Channel atomic swap:
To use OmniBOLT, users first need to create a channel. A channel is a smart contract signed by two users. Channels store the tokens that users want to exchange.
Once the channel is created, users can start exchanging tokens. To exchange tokens, users need to use a cryptographic hash function to establish a time window. A time window is a limited period of time within which users need to confirm receipt of the exchanged tokens.
If one party fails to confirm the transaction within the time window, the entire transaction will be invalidated and the funds will be returned to the original source. This feature eliminates counterparty risk, as both parties know that if they do not abide by the agreement, they will not be able to obtain tokens.
3. Advantages of OmniBOLT
The advantages of OmniBOLT are mainly reflected in the following aspects:
All these advantages make OmniBOLT a powerful tool not only to solve the scalability problem of the Bitcoin network, but also to promote the development of DeFi. Compared with other scalability solutions, OmniBOLT has its unique advantages. First of all, OmniBOLT not only supports instant payment of Bitcoin, but also supports instant payment of various assets issued on OmniLayer, which surpasses the functions of other solutions. Second, OmniBOLT’s transaction confirmation speed is fast and fees are low, which provides users with a better experience. Finally, OmniBOLT supports more transaction types, including cross-channel atomic swaps, decentralized exchanges, etc., which opens up a new world of scalability for the Bitcoin network.
4 Use Cases
OmniBOLT has already been used in practice. Decentralized exchanges can use OmniBOLT to enable their transactions. These exchanges allow users to instantly trade any asset on OmniLayer in OmniBOLT channels without waiting for confirmation from the Bitcoin network or paying transaction fees on the Bitcoin network.
Additionally, OmniBOLT is also being used to implement mortgage contracts. DeFi projects can use OmniBOLT to implement their collateralized loans. Users can deposit their assets into OmniBOLT channels and then use these assets as collateral to obtain loans. All of this can be done in one atomic operation without any trust.

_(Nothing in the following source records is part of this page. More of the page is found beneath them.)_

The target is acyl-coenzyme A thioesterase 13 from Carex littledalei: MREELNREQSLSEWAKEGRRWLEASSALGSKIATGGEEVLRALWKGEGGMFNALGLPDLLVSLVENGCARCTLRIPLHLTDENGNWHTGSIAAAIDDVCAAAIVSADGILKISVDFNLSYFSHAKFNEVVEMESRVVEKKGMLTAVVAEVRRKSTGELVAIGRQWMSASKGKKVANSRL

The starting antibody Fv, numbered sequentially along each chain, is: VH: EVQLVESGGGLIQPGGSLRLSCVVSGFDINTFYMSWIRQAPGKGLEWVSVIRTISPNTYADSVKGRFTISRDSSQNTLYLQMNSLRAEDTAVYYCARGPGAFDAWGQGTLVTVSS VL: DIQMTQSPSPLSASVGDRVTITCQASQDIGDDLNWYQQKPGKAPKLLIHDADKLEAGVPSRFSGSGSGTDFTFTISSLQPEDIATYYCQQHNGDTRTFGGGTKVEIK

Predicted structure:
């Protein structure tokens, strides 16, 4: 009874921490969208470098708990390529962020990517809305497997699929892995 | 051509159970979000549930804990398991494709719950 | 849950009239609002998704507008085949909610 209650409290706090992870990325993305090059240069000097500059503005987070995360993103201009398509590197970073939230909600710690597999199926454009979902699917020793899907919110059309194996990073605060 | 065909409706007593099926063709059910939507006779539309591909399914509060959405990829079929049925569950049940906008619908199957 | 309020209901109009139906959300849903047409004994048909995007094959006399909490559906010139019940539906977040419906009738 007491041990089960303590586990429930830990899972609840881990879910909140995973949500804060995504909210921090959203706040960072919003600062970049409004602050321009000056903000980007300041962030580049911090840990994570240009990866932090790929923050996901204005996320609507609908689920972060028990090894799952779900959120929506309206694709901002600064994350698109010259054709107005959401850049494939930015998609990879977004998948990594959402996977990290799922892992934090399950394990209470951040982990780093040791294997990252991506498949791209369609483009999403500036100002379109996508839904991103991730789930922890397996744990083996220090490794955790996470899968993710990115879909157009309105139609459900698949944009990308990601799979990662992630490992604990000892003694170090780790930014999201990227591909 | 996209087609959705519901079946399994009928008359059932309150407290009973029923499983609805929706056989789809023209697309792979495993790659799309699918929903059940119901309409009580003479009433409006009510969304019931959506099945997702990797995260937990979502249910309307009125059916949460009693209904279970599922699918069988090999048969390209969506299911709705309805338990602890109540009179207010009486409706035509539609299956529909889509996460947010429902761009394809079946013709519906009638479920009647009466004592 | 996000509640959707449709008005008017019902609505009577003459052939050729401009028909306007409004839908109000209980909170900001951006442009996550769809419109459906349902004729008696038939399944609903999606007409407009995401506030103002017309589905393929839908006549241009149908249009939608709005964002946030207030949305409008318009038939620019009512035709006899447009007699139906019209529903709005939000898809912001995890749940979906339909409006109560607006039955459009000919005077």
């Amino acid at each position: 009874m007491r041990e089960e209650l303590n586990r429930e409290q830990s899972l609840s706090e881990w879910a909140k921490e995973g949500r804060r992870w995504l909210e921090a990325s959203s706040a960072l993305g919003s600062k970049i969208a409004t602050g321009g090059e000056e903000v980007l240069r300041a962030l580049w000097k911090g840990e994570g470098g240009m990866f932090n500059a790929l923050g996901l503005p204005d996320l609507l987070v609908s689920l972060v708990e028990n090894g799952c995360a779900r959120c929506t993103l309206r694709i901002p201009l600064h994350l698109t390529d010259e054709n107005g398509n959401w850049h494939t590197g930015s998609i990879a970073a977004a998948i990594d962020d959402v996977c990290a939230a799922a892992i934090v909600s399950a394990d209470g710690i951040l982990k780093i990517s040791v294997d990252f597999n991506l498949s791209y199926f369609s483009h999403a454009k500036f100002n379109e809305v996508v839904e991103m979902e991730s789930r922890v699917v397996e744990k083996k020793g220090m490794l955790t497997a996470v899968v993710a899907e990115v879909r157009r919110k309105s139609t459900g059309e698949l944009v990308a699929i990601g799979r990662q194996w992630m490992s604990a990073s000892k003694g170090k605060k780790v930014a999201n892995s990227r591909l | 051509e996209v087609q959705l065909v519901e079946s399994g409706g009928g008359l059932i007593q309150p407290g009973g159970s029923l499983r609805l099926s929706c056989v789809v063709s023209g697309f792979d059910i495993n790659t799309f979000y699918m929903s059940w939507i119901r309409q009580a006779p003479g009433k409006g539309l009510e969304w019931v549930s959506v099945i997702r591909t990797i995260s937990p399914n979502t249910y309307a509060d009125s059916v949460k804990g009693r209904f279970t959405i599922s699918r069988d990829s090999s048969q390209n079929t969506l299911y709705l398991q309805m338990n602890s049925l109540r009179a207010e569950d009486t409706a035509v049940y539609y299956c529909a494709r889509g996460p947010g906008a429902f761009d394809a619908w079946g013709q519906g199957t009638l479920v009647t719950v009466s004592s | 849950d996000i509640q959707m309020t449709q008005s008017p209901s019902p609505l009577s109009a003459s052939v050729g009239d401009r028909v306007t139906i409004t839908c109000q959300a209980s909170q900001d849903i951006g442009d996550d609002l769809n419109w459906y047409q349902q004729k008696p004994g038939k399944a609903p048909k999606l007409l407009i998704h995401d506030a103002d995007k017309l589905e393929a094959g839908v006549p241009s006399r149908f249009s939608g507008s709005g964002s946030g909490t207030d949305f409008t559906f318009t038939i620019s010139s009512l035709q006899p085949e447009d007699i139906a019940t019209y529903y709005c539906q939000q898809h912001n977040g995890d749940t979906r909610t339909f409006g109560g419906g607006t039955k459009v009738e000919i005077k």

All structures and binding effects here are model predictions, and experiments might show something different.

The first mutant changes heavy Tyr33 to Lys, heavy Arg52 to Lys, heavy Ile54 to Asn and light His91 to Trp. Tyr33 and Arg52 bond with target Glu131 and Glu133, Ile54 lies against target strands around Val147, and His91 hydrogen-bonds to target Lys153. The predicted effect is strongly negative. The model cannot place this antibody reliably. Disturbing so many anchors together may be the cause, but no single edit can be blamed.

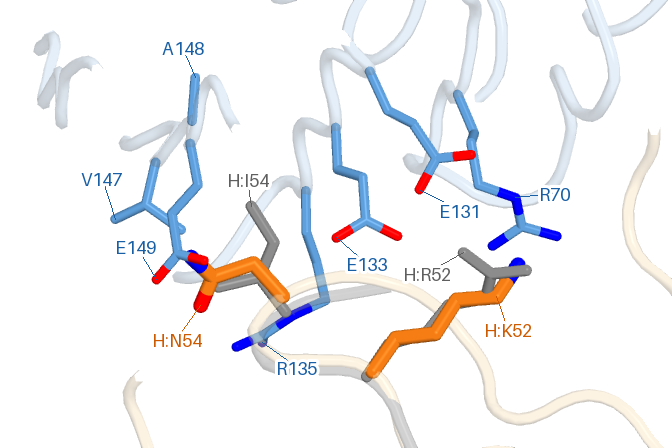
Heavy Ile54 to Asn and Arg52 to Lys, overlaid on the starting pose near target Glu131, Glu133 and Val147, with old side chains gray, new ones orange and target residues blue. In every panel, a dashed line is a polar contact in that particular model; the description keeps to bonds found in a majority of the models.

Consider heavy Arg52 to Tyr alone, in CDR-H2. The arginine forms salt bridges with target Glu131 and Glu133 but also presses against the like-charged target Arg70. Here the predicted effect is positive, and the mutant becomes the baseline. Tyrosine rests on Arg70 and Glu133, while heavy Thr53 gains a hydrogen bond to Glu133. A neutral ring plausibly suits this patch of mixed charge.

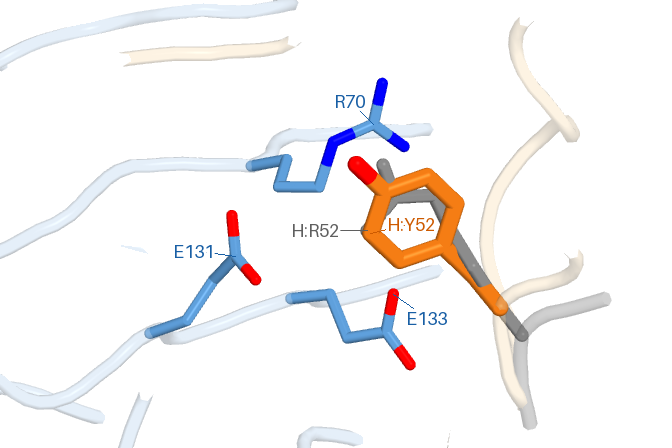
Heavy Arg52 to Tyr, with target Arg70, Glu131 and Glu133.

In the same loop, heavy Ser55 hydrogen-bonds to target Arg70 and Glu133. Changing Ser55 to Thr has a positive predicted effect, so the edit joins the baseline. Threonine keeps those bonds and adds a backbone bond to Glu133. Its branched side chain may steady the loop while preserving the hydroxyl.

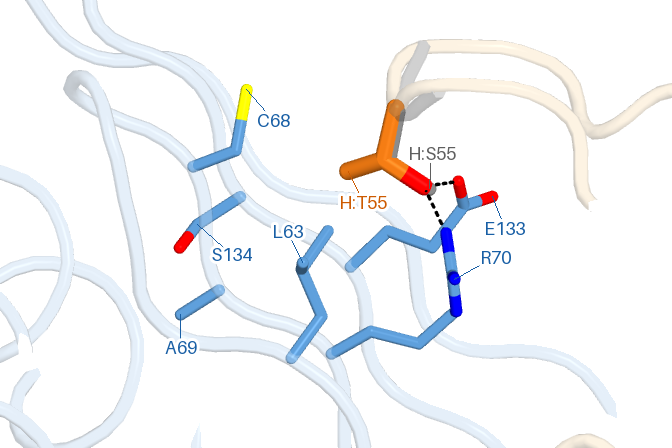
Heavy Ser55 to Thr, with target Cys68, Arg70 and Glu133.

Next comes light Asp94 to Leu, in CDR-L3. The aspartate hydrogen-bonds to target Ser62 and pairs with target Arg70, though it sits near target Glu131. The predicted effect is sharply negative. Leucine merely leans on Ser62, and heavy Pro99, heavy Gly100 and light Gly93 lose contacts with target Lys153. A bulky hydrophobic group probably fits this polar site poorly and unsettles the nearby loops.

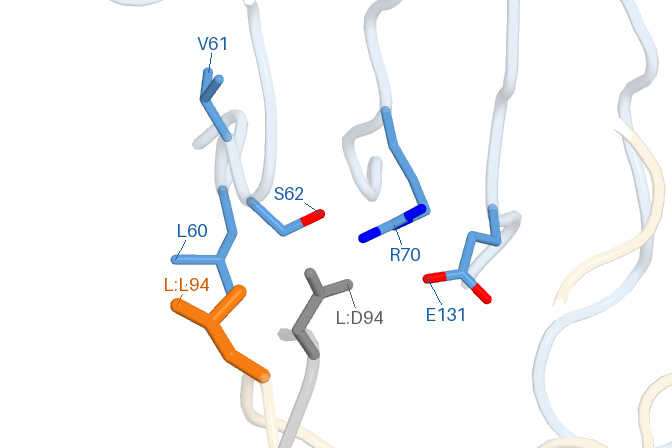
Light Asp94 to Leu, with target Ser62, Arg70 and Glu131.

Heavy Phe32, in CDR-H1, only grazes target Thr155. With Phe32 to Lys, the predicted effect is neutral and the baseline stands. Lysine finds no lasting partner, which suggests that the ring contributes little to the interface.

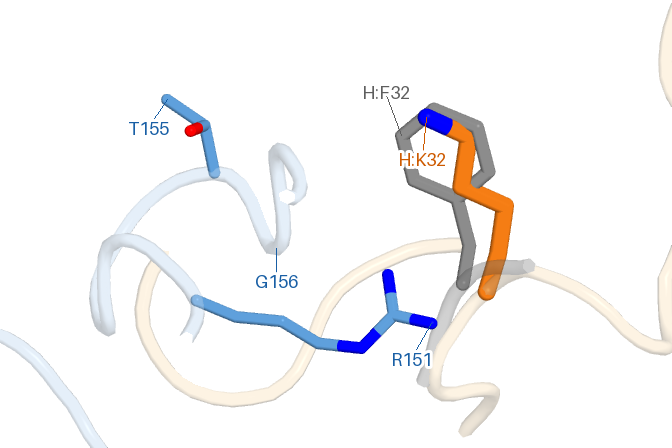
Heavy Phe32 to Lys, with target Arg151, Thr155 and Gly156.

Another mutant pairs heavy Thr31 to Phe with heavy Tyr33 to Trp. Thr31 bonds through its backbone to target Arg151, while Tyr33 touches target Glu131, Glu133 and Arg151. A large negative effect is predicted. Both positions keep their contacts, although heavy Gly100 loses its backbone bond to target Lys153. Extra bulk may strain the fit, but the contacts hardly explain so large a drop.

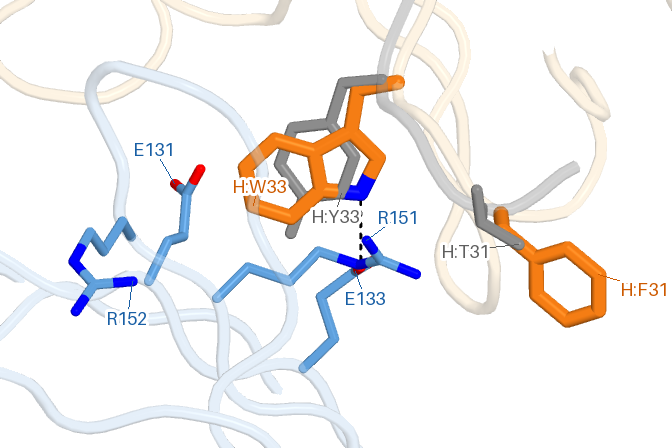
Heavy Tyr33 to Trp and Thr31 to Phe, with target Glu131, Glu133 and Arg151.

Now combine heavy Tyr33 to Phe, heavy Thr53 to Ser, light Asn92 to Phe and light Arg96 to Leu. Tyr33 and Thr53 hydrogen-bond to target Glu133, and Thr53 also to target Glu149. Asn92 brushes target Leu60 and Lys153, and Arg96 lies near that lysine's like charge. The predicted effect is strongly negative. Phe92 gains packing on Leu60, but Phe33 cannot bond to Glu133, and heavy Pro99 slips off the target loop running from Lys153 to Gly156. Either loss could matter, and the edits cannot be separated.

OmniBOLT’s revolutionary Android wallet has been officially launched on June 14, 2023, allowing users to easily and easily transfer funds on the Lightning Network. In addition, more than 700 OmniLayer assets will be able to be transferred in the future, not just limited to Bitcoin, which greatly improves the scalability of Bitcoin to a certain extent.
5. Summary
The emergence of OmniBOLT provides a new solution to the scalability problem of the Bitcoin network, and at the same time opens up new possibilities for the development of DeFi in the Bitcoin network. By promoting the circulation of OmniLayer encrypted assets in the Lightning Network, OmniBOLT is expected to promote the development of the Bitcoin network to higher scalability and wider application scenarios.